Seiichiro Takei, Kuniaki Hirayama, and Junichi Okada
Purpose: The optimal load for maximal power output during hang power cleans (HPCs) from a mechanical perspective is the 1-repetition-maximum (1RM) load; however, previous research has reported otherwise. The present study thus aimed to investigate the underlying factors that determine optimal load during HPCs. Methods: Eight competitive Olympic weight lifters performed HPCs at 40%, 60%, 70%, 80%, 90%, 95%, and 100% of their 1RM while the ground-reaction force and bar/body kinematics were simultaneously recorded. The success criterion during HPC was set above parallel squat at the receiving position. Results: Both peak power and relative peak power were maximized at 80% 1RM (3975.7 [439.1] W, 50.4 [6.6] W/kg, respectively). Peak force, force at peak power, and relative values tended to increase with heavier loads (P < .001), while peak system velocity and system velocity at peak power decreased significantly above 80% 1RM (P = .005 and .011, respectively). There were also significant decreases in peak bar velocity (P < .001) and bar displacement (P < .001) toward heavier loads. There was a strong positive correlation between peak bar velocity and bar displacement in 7 of 8 subjects (r > .90, P < .01).

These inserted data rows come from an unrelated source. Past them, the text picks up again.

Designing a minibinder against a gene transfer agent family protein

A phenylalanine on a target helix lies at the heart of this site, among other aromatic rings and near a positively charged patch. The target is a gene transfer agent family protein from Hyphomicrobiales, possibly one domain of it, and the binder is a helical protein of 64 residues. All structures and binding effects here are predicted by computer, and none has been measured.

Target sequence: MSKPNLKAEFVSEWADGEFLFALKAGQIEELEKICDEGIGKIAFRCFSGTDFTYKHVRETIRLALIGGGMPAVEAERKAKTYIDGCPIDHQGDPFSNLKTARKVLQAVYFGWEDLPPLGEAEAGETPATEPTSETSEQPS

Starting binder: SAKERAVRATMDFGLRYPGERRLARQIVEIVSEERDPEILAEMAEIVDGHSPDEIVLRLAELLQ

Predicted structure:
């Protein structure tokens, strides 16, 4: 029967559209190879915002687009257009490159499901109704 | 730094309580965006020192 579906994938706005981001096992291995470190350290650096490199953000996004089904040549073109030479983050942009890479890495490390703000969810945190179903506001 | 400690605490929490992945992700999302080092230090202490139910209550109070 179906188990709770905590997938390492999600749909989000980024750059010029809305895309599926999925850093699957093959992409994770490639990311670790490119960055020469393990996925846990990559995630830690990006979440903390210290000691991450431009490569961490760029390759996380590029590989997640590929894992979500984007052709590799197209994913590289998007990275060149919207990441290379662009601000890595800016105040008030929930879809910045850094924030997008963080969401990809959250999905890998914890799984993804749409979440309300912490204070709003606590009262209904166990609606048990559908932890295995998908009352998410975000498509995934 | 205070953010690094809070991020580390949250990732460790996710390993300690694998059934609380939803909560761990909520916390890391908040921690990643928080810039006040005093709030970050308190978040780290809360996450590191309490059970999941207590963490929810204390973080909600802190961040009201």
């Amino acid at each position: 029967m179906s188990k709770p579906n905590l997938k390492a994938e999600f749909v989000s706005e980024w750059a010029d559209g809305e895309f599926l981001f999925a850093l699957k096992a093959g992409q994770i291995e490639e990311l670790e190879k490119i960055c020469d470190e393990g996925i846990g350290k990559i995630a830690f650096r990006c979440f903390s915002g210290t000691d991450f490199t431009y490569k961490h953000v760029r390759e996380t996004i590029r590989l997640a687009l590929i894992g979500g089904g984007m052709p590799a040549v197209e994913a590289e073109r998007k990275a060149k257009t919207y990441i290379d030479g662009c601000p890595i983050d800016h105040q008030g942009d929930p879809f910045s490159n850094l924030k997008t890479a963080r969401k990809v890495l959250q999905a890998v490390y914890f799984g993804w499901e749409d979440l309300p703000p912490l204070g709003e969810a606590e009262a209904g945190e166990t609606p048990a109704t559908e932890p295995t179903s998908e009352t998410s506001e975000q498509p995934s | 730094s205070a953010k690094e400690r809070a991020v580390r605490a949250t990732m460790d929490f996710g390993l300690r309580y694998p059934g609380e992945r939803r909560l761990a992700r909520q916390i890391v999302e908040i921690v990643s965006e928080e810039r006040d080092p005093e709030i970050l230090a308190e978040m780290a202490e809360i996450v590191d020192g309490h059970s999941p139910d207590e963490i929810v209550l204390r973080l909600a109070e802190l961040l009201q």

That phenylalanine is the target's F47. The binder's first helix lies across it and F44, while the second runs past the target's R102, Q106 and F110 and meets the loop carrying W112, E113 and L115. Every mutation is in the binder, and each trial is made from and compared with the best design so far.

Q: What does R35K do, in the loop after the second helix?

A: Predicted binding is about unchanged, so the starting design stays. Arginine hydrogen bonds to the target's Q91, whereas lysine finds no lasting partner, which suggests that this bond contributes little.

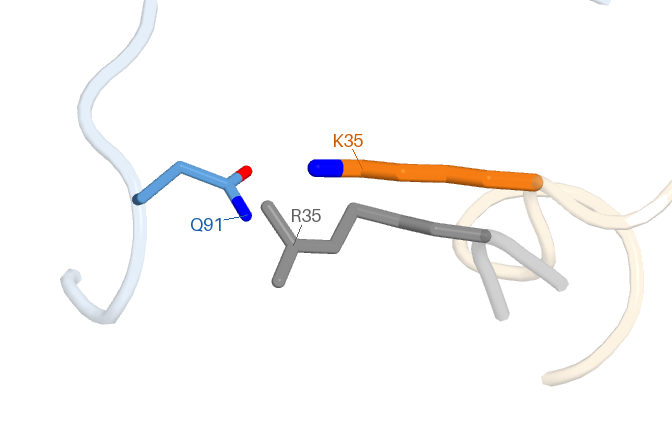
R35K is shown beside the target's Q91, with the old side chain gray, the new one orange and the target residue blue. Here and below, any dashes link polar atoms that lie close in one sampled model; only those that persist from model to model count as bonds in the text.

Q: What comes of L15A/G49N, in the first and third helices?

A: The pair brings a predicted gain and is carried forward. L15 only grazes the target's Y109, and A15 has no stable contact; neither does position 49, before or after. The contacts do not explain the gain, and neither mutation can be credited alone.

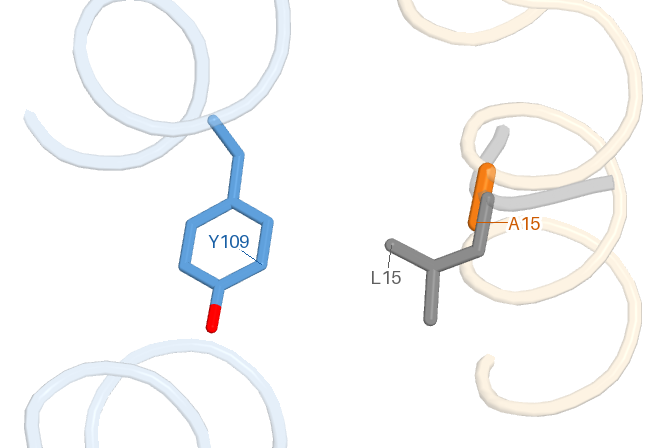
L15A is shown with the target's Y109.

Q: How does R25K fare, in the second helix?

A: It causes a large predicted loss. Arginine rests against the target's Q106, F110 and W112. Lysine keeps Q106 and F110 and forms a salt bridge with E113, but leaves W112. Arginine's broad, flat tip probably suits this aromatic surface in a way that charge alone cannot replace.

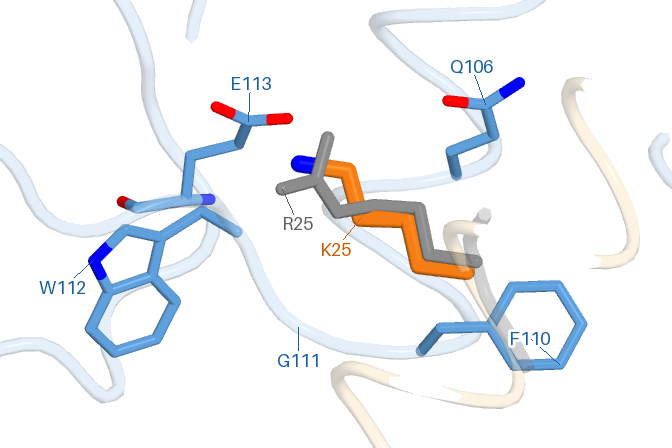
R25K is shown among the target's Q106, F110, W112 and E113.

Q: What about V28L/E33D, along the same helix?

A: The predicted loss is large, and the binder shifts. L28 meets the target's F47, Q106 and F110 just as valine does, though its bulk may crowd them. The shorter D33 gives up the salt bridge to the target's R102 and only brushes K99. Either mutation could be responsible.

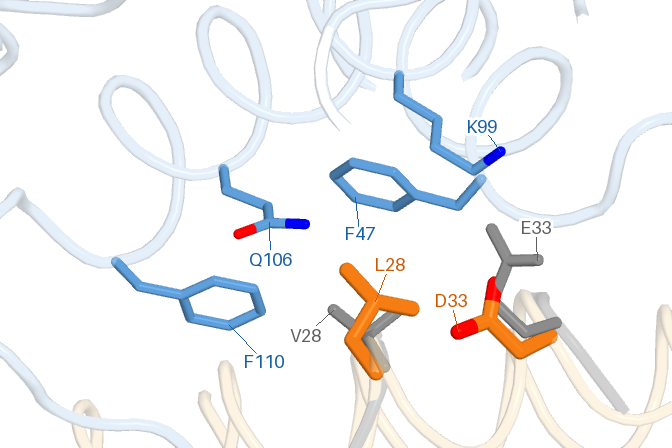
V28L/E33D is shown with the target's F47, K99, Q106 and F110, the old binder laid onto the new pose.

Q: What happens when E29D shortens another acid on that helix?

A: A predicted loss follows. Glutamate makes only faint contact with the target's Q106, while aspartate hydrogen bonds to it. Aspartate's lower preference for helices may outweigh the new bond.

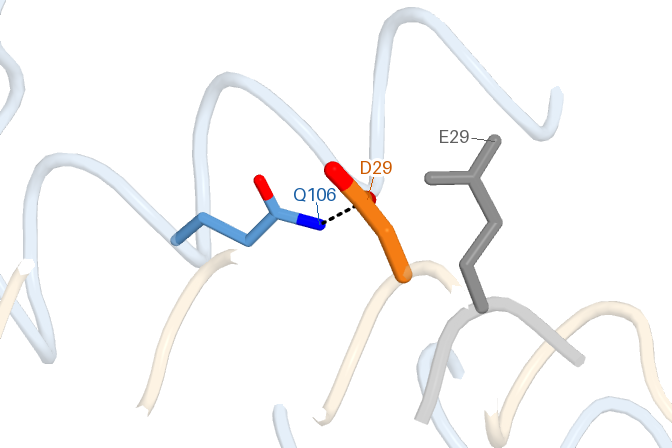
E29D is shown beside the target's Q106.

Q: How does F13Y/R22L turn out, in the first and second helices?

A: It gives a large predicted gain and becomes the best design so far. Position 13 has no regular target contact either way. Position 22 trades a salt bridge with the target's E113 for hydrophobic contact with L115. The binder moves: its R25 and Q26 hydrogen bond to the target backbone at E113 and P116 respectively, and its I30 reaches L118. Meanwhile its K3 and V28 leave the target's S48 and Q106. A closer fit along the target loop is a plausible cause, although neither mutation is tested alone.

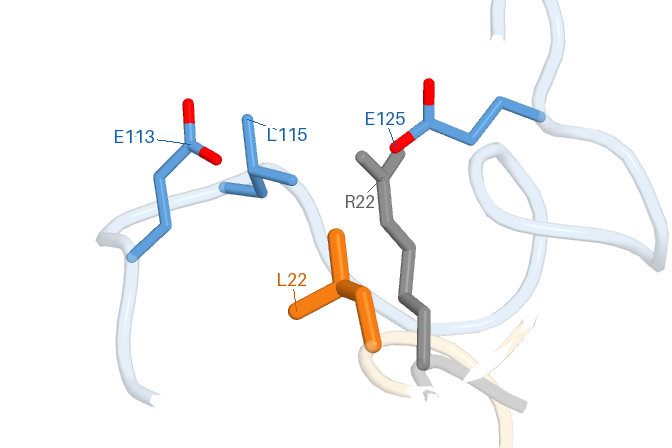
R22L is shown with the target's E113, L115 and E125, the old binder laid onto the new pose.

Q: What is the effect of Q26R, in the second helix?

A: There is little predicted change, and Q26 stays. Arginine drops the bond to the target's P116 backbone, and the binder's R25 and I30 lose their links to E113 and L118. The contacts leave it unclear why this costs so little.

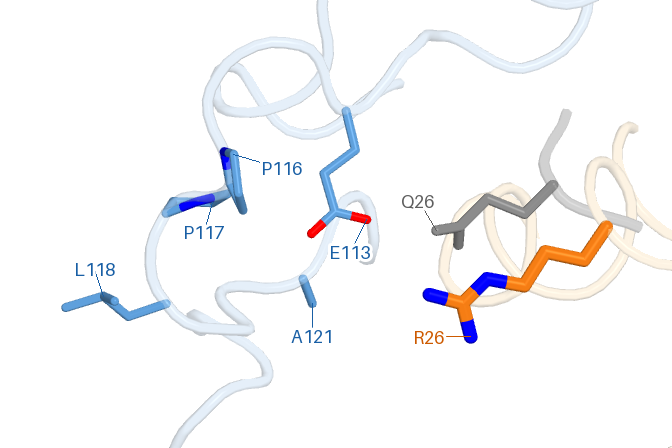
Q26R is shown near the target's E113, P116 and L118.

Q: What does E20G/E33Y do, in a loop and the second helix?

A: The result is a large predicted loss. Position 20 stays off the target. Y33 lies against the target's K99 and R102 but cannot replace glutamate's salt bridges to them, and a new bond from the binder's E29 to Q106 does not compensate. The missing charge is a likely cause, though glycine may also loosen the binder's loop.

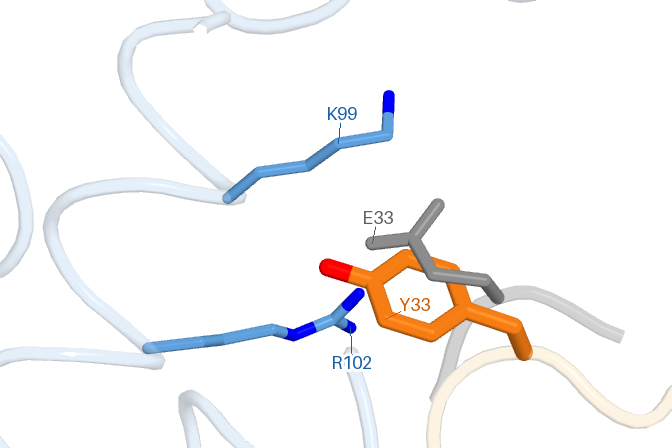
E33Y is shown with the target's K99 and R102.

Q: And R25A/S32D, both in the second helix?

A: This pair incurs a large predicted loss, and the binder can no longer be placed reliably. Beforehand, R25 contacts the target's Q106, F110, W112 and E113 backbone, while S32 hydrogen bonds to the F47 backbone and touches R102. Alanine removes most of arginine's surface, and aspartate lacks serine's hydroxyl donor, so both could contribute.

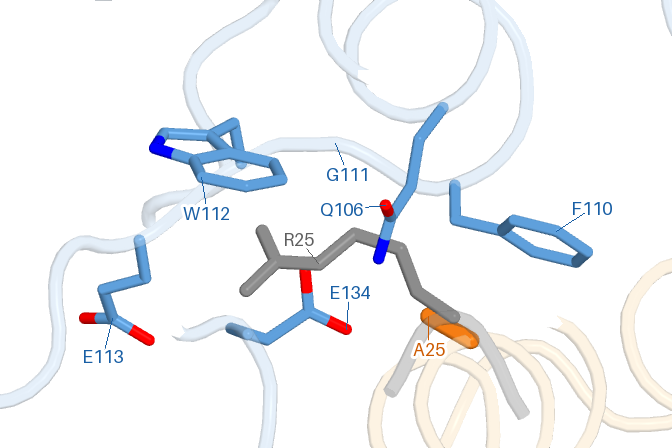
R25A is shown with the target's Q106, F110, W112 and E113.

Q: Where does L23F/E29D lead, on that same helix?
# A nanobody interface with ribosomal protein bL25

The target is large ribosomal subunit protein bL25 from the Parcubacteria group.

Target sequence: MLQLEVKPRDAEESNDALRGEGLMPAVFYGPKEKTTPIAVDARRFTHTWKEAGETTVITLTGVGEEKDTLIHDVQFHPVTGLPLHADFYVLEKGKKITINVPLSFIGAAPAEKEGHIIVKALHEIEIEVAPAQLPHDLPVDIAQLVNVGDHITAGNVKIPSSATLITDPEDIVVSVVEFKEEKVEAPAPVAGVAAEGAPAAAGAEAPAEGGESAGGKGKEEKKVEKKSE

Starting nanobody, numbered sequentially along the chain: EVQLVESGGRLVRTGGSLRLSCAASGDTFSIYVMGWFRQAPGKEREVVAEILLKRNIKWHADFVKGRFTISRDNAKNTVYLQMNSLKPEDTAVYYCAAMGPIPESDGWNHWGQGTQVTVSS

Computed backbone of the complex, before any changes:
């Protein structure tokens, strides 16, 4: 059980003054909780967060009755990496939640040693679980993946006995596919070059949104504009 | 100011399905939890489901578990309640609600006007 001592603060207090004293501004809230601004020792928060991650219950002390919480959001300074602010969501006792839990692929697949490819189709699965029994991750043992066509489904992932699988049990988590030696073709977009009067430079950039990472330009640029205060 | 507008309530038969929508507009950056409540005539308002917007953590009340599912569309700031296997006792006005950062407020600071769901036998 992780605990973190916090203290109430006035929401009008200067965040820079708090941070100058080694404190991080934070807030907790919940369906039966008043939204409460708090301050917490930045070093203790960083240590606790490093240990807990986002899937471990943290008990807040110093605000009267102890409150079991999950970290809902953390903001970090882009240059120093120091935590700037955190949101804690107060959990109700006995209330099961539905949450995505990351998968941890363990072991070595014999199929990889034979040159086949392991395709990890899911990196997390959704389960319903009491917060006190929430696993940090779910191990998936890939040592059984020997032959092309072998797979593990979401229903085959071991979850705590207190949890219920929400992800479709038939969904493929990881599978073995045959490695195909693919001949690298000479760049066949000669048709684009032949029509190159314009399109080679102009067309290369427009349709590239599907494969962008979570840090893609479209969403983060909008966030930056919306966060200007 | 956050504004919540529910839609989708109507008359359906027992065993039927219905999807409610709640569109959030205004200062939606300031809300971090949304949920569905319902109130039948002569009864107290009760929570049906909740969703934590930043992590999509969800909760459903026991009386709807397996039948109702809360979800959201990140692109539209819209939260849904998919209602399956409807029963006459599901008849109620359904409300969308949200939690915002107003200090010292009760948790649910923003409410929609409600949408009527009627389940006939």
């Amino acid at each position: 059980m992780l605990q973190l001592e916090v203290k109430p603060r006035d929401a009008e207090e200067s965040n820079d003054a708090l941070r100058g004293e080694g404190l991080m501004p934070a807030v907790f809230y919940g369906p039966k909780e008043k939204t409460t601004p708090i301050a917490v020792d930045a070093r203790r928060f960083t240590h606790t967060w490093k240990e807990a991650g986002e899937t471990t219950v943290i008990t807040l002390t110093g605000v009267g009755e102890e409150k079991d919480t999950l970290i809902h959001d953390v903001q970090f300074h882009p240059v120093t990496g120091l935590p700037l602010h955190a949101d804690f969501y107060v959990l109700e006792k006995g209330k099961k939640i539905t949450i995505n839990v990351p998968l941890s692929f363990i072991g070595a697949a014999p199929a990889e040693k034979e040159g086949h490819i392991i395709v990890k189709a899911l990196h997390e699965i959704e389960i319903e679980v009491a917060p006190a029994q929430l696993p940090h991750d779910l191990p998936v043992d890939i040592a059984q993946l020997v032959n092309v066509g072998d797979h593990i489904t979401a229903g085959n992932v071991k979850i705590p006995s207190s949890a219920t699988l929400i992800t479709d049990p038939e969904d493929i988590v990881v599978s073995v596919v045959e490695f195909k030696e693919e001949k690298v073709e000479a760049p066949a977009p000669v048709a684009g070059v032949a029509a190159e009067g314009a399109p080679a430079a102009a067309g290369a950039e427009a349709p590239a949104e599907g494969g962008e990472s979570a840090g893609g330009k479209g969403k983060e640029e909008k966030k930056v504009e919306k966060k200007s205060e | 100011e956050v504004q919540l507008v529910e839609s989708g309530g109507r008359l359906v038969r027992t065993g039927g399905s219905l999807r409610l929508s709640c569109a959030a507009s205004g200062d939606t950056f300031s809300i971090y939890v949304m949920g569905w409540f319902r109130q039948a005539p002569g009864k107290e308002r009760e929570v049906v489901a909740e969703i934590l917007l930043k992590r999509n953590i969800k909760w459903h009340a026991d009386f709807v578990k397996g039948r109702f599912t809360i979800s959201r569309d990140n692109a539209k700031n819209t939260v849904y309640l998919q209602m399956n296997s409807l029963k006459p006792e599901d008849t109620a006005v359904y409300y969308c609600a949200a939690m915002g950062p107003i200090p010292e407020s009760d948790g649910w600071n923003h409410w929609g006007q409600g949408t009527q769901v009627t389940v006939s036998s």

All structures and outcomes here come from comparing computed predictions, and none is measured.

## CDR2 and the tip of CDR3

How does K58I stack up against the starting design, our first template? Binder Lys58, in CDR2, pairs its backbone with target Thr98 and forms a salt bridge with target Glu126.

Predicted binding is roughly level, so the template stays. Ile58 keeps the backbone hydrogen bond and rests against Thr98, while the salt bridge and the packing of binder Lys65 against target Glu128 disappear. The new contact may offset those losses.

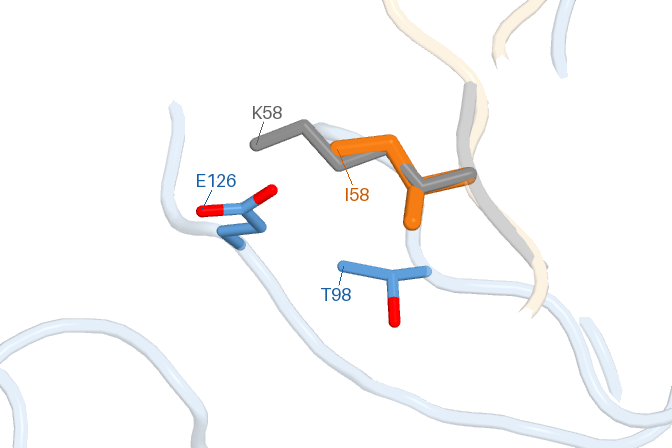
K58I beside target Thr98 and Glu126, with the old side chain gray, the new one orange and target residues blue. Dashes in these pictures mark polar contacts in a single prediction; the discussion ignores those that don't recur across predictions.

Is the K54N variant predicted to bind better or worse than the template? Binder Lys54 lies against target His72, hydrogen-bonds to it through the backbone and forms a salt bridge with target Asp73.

The knee joint angle at the receiving position fell below the quarter-squat position above 70% 1RM. Conclusions: Submaximal loads were indeed optimal for maximal power output for HPC when the success criterion was set above the parallel-squat position. However, when the success criterion was defined as the quarter-squat position, the optimal load became the 1RM load.